### What you will do
Your answer must consist solely of the lines from the start of the entries below through the line with "Target, an aspartyl", unchanged.

=== Data in this exercise ===

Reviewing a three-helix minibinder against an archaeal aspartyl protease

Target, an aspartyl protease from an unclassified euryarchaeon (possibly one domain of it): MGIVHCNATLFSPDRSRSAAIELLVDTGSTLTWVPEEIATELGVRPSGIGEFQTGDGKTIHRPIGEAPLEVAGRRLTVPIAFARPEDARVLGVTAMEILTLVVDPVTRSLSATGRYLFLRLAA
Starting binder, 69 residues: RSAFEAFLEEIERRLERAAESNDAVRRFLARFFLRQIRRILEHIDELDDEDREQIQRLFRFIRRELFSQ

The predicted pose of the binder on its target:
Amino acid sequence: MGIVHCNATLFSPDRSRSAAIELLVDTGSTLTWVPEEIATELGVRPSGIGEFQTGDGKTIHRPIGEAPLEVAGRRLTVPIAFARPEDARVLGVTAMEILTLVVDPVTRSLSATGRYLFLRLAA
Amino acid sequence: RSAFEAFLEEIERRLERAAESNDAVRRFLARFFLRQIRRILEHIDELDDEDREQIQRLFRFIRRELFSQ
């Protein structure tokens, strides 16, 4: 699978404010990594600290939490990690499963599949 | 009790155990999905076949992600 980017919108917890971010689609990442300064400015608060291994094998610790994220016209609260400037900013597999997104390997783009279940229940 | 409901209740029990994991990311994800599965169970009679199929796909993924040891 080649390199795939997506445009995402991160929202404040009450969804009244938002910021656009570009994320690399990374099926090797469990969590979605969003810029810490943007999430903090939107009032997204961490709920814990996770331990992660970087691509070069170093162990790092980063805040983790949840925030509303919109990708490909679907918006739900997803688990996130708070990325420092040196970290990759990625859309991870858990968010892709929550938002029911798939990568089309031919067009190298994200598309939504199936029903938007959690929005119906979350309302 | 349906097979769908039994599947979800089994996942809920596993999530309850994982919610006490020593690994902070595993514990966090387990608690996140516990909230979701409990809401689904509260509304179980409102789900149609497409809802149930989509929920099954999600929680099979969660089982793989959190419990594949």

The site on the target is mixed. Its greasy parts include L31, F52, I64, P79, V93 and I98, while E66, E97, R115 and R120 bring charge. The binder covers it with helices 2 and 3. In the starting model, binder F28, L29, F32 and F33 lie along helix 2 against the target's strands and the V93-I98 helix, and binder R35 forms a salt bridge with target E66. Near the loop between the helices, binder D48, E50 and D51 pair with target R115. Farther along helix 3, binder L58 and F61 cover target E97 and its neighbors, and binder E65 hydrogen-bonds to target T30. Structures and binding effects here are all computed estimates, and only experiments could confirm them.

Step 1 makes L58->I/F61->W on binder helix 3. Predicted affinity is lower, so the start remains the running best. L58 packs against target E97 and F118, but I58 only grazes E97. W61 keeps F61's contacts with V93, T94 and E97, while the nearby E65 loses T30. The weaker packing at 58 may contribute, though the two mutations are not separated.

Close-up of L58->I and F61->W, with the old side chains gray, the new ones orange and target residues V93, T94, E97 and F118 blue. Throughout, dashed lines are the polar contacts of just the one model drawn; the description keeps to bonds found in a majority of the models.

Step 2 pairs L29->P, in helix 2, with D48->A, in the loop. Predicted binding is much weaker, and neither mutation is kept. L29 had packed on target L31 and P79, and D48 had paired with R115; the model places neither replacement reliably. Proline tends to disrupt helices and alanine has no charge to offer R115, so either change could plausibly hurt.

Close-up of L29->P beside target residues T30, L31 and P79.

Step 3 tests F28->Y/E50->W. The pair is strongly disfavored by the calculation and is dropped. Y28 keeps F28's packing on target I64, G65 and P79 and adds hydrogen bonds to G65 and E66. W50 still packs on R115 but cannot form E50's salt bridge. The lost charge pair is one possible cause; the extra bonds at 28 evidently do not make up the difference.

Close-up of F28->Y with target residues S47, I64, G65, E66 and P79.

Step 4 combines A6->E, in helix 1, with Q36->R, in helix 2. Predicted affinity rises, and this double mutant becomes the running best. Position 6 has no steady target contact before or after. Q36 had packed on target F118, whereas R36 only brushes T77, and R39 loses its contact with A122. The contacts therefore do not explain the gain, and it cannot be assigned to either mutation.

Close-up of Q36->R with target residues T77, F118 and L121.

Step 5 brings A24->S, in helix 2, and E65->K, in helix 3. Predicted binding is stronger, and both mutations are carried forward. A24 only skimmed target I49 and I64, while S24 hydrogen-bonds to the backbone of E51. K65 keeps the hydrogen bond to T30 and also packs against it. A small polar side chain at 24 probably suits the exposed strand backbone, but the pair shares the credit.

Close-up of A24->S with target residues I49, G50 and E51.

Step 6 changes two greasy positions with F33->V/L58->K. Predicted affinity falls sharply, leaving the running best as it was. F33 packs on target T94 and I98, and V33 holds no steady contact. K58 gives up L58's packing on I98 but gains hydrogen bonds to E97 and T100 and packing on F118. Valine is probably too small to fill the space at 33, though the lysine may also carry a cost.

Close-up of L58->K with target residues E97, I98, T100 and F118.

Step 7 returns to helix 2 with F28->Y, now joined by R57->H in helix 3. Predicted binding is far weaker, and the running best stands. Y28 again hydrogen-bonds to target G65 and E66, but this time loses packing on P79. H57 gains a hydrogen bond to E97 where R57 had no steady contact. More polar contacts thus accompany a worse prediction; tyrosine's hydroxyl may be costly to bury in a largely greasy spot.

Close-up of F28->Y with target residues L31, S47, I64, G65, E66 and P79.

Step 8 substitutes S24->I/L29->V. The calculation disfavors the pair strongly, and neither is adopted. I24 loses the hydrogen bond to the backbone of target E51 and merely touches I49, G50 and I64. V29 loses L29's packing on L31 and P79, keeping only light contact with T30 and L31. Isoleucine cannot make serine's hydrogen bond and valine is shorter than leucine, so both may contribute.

===

### Expected answer
Reviewing a three-helix minibinder against an archaeal aspartyl protease

Target, an aspartyl protease from an unclassified euryarchaeon (possibly one domain of it): MGIVHCNATLFSPDRSRSAAIELLVDTGSTLTWVPEEIATELGVRPSGIGEFQTGDGKTIHRPIGEAPLEVAGRRLTVPIAFARPEDARVLGVTAMEILTLVVDPVTRSLSATGRYLFLRLAA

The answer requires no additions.